Te korporacje się otwierają. Ale z drugiej strony musimy pamiętać, że lekarze będą leczyć i ta korporacja nadal pozostanie. My musimy ustanowić taki mechanizm, żeby rzeczywiście każdy miał dostęp do wybranego zawodu, oczywiście po spełnieniu określonych obiektywnych warunków. Czynnik genetyczny nie powinien być czynnikiem przesądzającym. To, że on występuje, jest może bardziej kwestią kulturową, której nie trzeba zwalczać. Trochę odczuwam to na własnej skórze, bo wprawdzie mój ojciec nie był prawnikiem, ale pochodzę z rodziny prawniczej, dziadek był prawnikiem, mój syn jest prawnikiem, żona jest prawnikiem i nawet pies ma na imię Hipoteka. Jak widać, wychował się trochę w tym środowisku i... To tyle.

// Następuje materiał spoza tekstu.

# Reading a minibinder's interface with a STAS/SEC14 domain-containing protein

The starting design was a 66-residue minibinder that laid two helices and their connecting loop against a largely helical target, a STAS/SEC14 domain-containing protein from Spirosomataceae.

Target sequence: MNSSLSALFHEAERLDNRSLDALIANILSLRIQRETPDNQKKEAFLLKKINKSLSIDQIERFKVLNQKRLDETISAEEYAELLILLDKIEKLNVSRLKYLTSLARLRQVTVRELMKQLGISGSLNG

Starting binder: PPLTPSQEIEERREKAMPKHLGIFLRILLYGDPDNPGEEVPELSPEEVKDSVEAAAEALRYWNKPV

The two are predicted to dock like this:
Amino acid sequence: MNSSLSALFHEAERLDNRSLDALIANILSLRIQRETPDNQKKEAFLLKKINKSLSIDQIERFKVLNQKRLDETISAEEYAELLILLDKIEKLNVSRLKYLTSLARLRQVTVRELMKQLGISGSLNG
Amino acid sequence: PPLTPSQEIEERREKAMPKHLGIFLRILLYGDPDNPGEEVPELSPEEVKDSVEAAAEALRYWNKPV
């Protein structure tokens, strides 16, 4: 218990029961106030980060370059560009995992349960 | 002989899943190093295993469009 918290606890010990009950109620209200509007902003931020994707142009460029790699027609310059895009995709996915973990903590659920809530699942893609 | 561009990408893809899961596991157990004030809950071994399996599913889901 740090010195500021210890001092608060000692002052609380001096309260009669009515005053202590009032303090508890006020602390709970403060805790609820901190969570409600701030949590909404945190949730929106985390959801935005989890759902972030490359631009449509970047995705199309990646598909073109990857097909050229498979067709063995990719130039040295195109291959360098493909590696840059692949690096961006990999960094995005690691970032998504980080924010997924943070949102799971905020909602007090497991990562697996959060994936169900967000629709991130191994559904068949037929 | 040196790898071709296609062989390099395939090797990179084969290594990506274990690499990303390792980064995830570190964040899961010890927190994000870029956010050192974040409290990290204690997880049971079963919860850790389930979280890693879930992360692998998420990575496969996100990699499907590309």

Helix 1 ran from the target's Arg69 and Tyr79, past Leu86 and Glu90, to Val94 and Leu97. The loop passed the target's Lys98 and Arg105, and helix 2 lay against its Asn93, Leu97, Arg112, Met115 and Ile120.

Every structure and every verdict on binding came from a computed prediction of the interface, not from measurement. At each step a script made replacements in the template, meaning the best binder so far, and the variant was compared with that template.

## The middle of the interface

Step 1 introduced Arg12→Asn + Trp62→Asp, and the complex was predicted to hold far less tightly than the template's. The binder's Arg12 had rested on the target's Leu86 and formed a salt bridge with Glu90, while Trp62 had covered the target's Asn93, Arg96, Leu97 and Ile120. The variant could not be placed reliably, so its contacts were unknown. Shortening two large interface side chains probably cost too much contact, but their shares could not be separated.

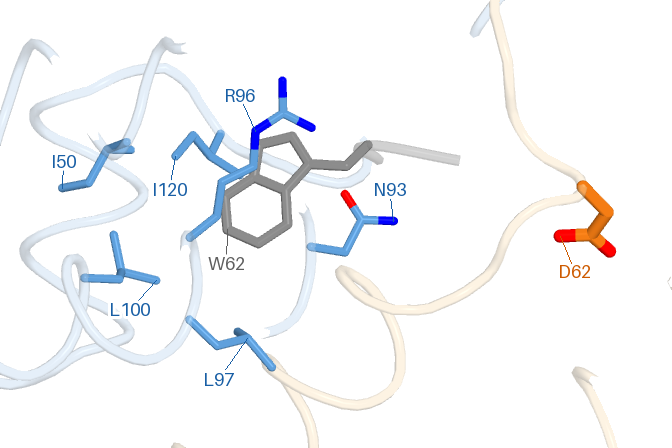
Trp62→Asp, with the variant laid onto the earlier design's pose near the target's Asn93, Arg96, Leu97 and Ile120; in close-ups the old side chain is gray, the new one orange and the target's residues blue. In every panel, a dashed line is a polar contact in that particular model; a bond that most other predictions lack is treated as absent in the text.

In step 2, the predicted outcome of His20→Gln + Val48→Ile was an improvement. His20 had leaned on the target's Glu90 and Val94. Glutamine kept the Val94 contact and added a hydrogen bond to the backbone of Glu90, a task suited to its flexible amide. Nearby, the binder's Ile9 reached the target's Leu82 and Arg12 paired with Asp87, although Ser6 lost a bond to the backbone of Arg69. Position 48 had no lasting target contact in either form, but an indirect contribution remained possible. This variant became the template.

Przewodnicząca Teresa Liszcz:

Dziękuję bardzo.

Kto z państwa pragnie zabrać głos?

Pan senator Balicki.

Senator Marek Balicki:

Dziękuję bardzo.

Ja nie zamierzałem zabierać głosu, ale skłoniła mnie do tego część ponownej wypowiedzi pana profesora, a mianowicie kwestia zasad korzystania z publicznej służby zdrowia. Zgodziłbym się ze stwierdzeniem, że wprowadzenie opłat ryczałtowych jest konieczne. Od tego nie uciekniemy i prędzej czy później zostanie to wprowadzone. Ale bardzo krytycznie odnoszę się do sposobu, w jaki zostało to zaproponowane przez premiera Hausnera i do zakresu tych opłat. Sposób był skandaliczny, sprzeczny z podstawową zasadą przejrzystości prowadzenia polityki w państwie. Po pierwsze, najpierw powinno być to poddane publicznej debacie, powinny zostać przedstawione argumenty, sytuacja służby zdrowia, związek pomiędzy opodatkowaniem a tym, co za to można otrzymać itd. Po drugie, opinii publicznej powinien być przedstawiony cel wprowadzenia współpłacenia. Dopiero później, po przeprowadzonej debacie i próbie uzgodnień politycznych, można wprowadzać tego typu radykalne rozwiązania. To jest podstawowa zasada. Muszę powiedzieć, że ona jest opisana w podręcznikach dotyczących reformowania sektora społecznego w krajach przechodzących transformację. Ona została złamana i dlatego musiała...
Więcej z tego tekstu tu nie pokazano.